Friday 19 January 2018

Gardai investigating after horse bought for Console Paul Kelly's daughter disappears in 'theft'

Paul Kelly (inset) and the horse bought for Kelly's daughter
Paul Kelly (inset) and the horse bought for Kelly's daughter
Laura Larkin

Laura Larkin

THIS is the valuable show jumping horse owned by disgraced Console director Paul Kelly which has mysteriously disappeared.

Gardai are investigating the alleged theft of the horse owned by Kelly, the latest episode in the shocking saga of the suicide counselling charity.

It is understood that the interim management of Console, which is to be wound down, is also looking into whether the horse – for which the Kellys reportedly paid more than €40,000 – was bought using charity funds.

The brown mare, named Ecapitola, was bought in 2014 for Kelly’s daughter Robyn, who is an accomplished show jumper.

Robyn Kelly competing with Ecapitola at the Cavan Spring Championships earlier this year. Photo: Jim Prime
Robyn Kelly competing with Ecapitola at the Cavan Spring Championships earlier this year. Photo: Jim Prime

The horse was removed on Thursday from stables owned by Olympic show jumping trainer Gerry Flynn by two men posing as gardai working on the Console investigation.

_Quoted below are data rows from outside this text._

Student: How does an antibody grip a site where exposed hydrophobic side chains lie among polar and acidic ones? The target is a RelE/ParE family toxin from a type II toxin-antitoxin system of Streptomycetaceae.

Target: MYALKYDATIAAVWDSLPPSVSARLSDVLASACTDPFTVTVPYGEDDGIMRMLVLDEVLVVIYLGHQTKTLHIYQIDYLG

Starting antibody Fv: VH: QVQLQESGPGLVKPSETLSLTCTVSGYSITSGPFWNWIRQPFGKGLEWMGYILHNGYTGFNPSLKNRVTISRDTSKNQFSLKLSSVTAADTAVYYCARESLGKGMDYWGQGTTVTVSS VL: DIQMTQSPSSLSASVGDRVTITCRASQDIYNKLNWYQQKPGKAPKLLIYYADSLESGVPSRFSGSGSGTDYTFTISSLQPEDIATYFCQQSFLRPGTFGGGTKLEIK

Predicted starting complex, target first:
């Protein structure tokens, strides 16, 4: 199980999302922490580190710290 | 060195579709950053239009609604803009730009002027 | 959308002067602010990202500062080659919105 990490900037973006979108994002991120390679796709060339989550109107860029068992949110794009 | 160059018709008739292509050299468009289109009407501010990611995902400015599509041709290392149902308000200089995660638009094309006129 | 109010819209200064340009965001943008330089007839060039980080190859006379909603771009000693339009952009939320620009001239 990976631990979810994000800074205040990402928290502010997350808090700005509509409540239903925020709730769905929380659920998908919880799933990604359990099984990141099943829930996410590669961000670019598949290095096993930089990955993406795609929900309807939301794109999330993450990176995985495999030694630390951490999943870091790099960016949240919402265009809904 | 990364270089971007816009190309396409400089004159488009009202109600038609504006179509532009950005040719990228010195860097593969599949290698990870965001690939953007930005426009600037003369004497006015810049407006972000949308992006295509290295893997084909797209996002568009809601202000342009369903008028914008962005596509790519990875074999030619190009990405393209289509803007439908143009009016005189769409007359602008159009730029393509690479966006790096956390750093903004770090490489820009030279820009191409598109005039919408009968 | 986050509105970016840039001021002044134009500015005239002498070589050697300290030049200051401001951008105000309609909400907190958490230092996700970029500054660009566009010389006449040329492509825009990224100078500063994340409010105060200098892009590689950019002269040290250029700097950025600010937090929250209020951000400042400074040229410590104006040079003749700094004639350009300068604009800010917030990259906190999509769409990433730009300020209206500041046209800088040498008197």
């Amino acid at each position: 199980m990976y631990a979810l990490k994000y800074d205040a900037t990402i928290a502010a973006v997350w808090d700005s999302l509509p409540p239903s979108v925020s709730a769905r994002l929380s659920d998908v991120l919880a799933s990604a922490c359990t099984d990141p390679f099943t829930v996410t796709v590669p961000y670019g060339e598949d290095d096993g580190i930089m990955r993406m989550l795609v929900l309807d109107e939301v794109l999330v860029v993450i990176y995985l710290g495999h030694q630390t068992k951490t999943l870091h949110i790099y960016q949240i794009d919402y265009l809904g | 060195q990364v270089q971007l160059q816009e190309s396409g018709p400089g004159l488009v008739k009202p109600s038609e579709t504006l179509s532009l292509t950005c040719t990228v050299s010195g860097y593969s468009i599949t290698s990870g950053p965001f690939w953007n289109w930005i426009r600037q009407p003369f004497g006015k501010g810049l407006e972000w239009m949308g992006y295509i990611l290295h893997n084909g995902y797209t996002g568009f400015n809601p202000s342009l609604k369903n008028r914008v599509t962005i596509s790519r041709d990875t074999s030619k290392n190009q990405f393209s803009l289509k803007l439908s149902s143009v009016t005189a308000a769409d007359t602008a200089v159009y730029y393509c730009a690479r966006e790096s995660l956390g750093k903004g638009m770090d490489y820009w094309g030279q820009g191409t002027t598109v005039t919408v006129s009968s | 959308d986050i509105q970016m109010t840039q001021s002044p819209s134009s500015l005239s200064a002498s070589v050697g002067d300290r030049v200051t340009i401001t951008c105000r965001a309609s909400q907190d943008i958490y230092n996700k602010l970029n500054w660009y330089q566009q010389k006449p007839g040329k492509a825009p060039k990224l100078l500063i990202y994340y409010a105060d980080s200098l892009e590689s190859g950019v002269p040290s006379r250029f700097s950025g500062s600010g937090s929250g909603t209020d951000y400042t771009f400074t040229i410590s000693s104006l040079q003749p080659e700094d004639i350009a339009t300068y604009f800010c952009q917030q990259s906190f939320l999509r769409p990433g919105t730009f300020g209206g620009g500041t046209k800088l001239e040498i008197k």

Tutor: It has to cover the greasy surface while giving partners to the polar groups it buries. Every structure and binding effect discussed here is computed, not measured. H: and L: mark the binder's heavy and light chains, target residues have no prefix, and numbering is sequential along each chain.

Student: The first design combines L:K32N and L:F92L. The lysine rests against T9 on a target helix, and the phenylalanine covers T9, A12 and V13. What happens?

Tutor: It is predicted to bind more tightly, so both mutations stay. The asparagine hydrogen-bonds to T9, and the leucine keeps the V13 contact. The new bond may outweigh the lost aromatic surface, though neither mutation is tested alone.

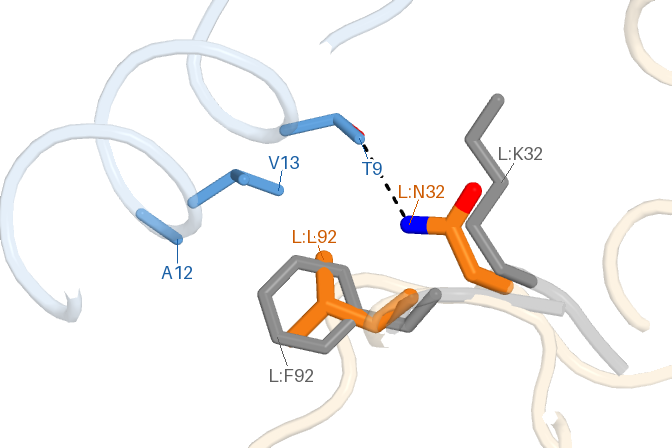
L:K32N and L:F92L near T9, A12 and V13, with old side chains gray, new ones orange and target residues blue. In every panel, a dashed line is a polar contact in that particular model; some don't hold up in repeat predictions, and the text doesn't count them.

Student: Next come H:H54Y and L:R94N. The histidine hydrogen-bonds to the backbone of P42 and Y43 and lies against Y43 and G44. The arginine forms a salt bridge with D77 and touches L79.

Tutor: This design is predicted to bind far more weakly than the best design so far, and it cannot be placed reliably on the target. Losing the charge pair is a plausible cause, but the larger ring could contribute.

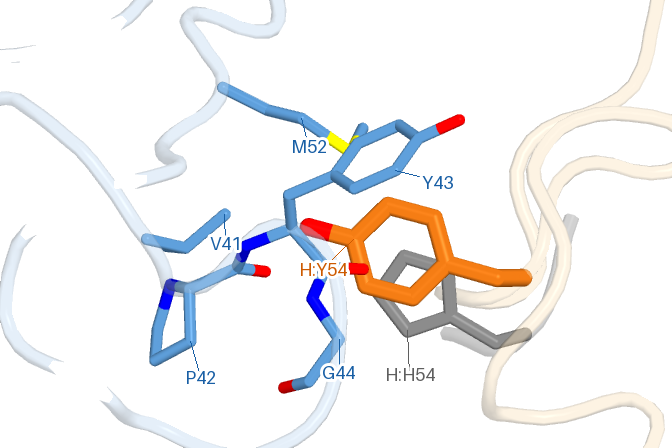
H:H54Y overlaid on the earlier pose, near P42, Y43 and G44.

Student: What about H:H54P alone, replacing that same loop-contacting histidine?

Their visit was arranged in a phone call last Wednesday night, and Mr Flynn said he was not home when the men arrived between 10am and noon.

They claimed that the horse had been identified following a trawl of records found in a storage facility in Kildare last Monday.

The mare was taken along with a white Fiat 500 car and a horse trailer.

Her father Paul Kelly. Photo: Robbie Reynolds
Her father Paul Kelly. Photo: Robbie Reynolds

Mr Flynn said he was told there was no squad car, nor did the men present ID.

He went straight to gardai in Longford when he arrived back from a day’s work in another county.

No arrests have yet been made, and no CCTV footage is available from the stables.

The two men were driving a silver BMW when they arrived at the property.

Robyn Kelly was doing work experience at Mr Flynn’s stables in Cloughan, Co Longford, for the past month. The young college student also worked there  for two months last summer.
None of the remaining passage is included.